In a filing dated July 1 in the U.S. District Court for the Southern District of New York, the SEC alleged that Silvergate, along with former CEO Alan Lane and former Chief Risk Officer Kathleen Fraher, deceived investors about the robustness of its Bank Secrecy Act/Anti-Money Laundering compliance program and its oversight of crypto customers such as FTX. Additionally, former Silvergate Chief Financial Officer Antonio Martino was charged with misleading investors regarding the company’s losses stemming from expected securities sales after FTX collapsed. All involved parties, except Martino, have agreed to settle with the SEC.
Martino rebutted the SEC’s claims, stating, “The allegations made by the SEC are baseless and reckless, and I eagerly anticipate the opportunity to defend myself in court and clear my name,” as conveyed by his legal representatives at Linklaters to Cointelegraph.
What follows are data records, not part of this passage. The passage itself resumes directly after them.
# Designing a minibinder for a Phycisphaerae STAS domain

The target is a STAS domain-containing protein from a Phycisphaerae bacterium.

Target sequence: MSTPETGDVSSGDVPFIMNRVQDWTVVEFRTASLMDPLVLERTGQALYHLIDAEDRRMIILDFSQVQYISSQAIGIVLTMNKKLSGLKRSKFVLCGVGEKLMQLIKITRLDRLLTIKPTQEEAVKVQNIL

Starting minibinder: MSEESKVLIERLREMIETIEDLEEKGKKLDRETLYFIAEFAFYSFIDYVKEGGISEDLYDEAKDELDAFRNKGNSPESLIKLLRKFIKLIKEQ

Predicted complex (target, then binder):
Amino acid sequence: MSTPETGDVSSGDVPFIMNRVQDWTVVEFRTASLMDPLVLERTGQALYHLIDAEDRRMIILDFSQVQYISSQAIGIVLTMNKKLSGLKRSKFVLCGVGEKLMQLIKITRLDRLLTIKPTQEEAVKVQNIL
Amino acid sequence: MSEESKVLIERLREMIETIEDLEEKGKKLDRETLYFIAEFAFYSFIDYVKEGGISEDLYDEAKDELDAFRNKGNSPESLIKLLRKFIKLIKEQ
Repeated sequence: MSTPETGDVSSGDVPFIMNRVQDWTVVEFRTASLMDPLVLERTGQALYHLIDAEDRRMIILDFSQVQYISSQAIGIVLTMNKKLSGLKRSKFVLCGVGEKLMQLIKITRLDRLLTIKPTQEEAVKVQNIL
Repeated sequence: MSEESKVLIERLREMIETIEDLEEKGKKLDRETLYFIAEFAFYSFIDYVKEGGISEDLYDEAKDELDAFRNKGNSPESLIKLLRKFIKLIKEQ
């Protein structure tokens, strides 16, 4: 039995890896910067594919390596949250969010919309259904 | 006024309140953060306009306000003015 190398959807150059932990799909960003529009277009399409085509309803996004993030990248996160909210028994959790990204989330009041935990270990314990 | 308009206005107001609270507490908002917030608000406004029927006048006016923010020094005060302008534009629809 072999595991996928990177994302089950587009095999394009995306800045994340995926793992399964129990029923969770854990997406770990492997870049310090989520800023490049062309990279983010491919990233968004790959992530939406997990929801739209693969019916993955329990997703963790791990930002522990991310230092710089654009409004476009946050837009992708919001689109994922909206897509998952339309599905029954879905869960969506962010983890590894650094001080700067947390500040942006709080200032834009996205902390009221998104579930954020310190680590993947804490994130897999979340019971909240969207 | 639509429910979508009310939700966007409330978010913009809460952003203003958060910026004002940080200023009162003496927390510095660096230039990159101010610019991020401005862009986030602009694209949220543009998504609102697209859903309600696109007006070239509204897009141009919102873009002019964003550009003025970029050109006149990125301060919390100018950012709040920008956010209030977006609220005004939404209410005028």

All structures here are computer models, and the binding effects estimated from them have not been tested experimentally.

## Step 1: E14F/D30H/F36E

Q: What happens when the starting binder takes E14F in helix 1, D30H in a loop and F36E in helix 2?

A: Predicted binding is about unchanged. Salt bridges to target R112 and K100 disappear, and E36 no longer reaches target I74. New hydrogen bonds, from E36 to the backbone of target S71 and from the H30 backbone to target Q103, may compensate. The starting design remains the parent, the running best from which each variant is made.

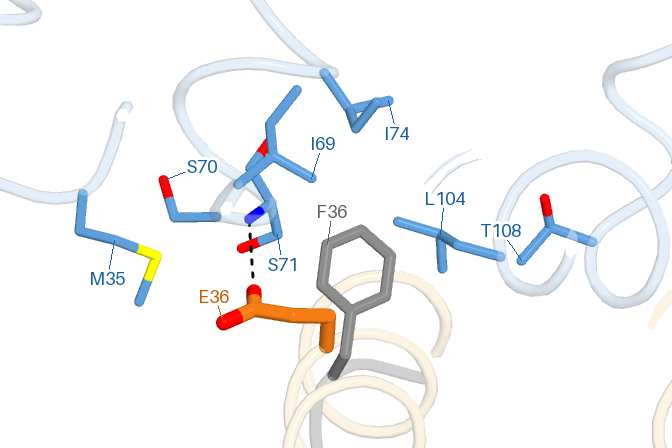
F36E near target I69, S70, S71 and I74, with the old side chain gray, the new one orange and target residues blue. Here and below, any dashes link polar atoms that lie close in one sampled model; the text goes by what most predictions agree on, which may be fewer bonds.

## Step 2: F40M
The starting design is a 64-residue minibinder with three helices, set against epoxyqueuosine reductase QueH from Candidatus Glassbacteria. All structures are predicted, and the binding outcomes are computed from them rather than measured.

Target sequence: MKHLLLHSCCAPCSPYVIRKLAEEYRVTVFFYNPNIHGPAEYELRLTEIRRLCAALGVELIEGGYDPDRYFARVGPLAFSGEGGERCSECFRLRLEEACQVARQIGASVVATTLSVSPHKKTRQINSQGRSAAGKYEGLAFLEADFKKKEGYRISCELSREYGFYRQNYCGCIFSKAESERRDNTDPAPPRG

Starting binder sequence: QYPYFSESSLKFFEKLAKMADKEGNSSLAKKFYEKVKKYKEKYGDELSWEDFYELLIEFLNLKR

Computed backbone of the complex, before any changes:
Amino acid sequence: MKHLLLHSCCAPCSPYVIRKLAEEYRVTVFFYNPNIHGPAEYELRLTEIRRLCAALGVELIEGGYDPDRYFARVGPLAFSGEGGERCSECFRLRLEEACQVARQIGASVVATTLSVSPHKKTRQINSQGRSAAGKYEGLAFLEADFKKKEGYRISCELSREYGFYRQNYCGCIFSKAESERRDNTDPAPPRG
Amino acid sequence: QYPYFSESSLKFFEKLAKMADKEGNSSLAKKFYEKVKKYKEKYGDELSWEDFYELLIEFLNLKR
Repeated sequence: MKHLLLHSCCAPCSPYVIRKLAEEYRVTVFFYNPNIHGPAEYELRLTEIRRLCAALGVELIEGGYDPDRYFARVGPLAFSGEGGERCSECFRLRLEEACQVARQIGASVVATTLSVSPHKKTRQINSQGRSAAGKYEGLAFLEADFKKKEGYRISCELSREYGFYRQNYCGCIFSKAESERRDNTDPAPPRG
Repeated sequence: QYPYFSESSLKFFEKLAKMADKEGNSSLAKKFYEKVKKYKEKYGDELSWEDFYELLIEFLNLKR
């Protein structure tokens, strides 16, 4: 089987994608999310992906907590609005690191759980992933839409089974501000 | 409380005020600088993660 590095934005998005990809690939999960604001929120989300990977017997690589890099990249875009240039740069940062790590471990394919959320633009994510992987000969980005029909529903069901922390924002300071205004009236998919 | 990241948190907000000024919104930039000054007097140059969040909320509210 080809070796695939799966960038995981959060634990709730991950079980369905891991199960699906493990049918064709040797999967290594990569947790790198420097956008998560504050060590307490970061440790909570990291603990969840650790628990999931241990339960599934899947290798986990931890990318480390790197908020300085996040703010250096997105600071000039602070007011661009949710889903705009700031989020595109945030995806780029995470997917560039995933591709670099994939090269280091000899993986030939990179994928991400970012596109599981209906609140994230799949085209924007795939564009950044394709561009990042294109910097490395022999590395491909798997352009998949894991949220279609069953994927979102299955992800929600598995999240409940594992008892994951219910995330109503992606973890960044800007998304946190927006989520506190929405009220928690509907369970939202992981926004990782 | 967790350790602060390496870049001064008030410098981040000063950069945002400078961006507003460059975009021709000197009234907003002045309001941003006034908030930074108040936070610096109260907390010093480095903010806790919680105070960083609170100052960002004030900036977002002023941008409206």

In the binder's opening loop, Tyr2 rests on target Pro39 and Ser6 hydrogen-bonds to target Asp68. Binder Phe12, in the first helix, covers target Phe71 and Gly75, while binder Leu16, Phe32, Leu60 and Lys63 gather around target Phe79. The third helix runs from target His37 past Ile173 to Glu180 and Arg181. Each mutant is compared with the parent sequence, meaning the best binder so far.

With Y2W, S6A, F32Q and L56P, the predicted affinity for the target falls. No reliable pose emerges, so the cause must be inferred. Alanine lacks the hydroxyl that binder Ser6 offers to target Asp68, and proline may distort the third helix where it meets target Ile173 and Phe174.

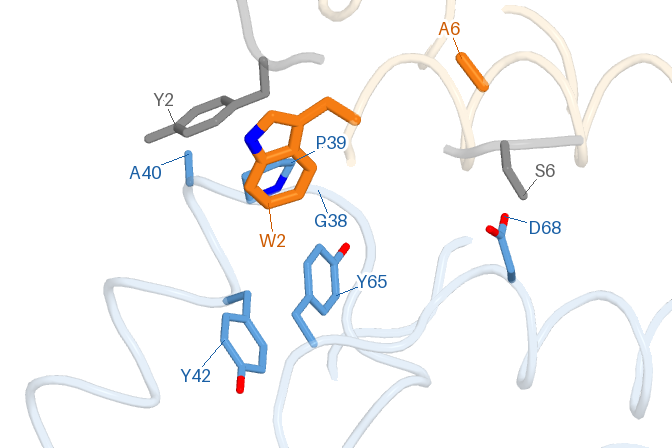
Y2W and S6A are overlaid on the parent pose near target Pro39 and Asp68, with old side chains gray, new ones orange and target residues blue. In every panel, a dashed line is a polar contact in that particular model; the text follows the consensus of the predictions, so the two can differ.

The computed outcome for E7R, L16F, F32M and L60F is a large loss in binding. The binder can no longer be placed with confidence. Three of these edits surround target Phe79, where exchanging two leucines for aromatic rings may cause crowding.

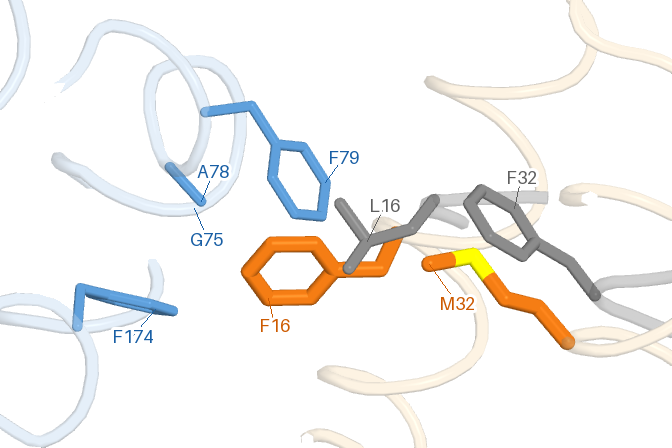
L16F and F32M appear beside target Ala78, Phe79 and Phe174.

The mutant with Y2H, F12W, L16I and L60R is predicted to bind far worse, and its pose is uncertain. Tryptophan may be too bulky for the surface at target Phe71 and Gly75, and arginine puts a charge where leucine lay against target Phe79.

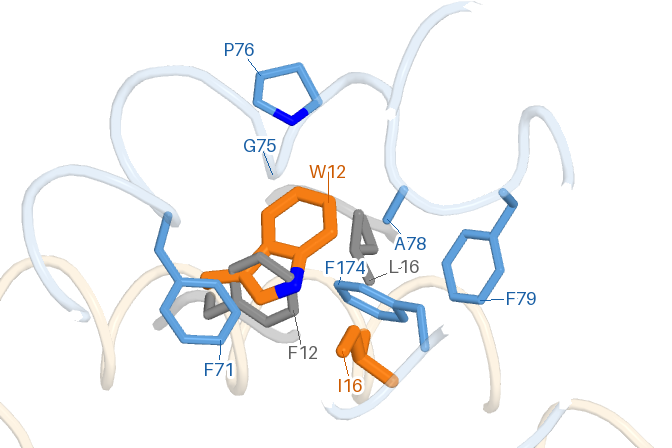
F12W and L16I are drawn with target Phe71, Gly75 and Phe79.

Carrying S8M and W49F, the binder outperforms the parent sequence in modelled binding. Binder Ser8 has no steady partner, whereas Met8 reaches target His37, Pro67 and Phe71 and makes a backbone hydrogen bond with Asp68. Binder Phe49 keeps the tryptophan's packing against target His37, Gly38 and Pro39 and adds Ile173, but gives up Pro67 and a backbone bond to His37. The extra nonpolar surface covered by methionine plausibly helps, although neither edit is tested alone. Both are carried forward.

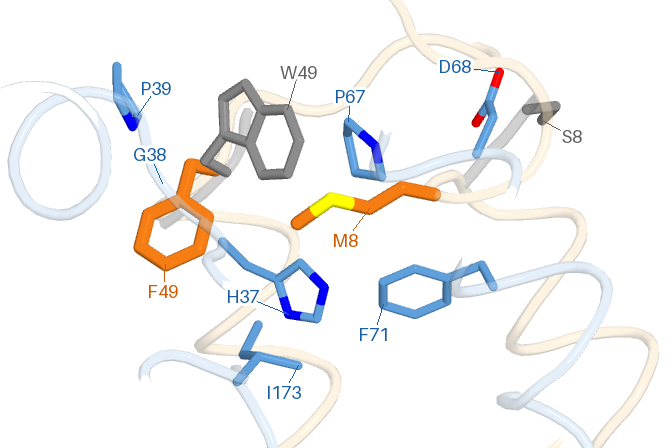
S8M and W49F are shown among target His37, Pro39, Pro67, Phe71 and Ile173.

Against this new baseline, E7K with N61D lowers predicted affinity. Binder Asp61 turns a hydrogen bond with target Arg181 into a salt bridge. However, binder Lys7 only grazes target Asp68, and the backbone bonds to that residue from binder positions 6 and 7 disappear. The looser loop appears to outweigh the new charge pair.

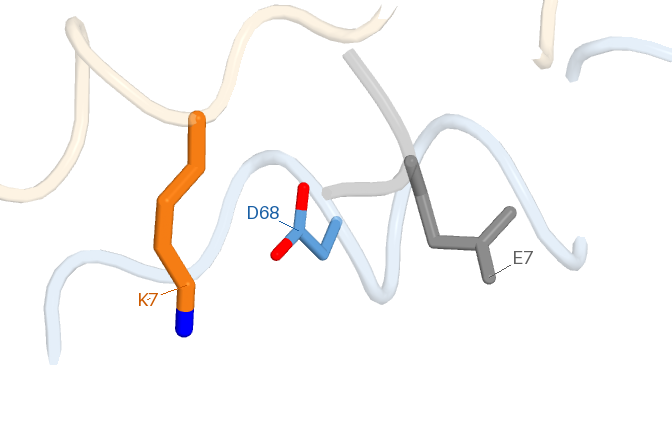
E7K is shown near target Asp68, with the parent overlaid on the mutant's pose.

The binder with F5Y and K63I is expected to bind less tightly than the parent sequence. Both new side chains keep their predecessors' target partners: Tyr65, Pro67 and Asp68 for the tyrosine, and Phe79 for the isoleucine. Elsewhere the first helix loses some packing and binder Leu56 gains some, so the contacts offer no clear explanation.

According to Gurbir Grewal, the SEC’s enforcement director, Silvergate allegedly failed to detect nearly $9 billion in suspicious transfers involving FTX and its affiliated entities, resulting in significant investor losses. Grewal asserted that Silvergate and its executives exacerbated the issue by continuing to mislead investors following FTX’s collapse from November 2022 to January 2023.
In parallel with the SEC’s enforcement action, Silvergate agreed to pay a $50 million civil penalty “without admitting or denying the allegations,” while Lane and Fraher consented to pay $1 million and $250,000 respectively, subject to court approval. Concurrently, Silvergate reached a settlement with the Board of Governors of the Federal Reserve System and the California Department of Financial Protection and Innovation.
Silvergate voluntarily liquidated in March 2023 after several crypto firms announced plans to sever ties with the bank, citing connections to FTX. FTX had filed for bankruptcy in November 2022, leading to criminal charges against multiple executives, including former CEO Sam Bankman-Fried, who is currently serving a federal prison sentence.
The SEC complaint detailed that under Bankman-Fried’s leadership, FTX directed customers to wire funds to Alameda’s account at Silvergate in exchange for assets on the exchange. Bankman-Fried had also endorsed the crypto-friendly bank on its website, praising its transformative impact on banking for blockchain companies.
The SEC’s action followed a judge’s approval of a class-action lawsuit filed by FTX users against Silvergate, alleging that the bank was aware of fraudulent activities at the crypto exchange, a claim Silvergate has refuted.
Coinciding with these developments, the U.S. Supreme Court issued two opinions on June 27 and 28 potentially influencing how the SEC handles enforcement cases involving cryptocurrencies. One opinion affirmed that defendants in SEC civil cases related to securities fraud are entitled to a jury trial.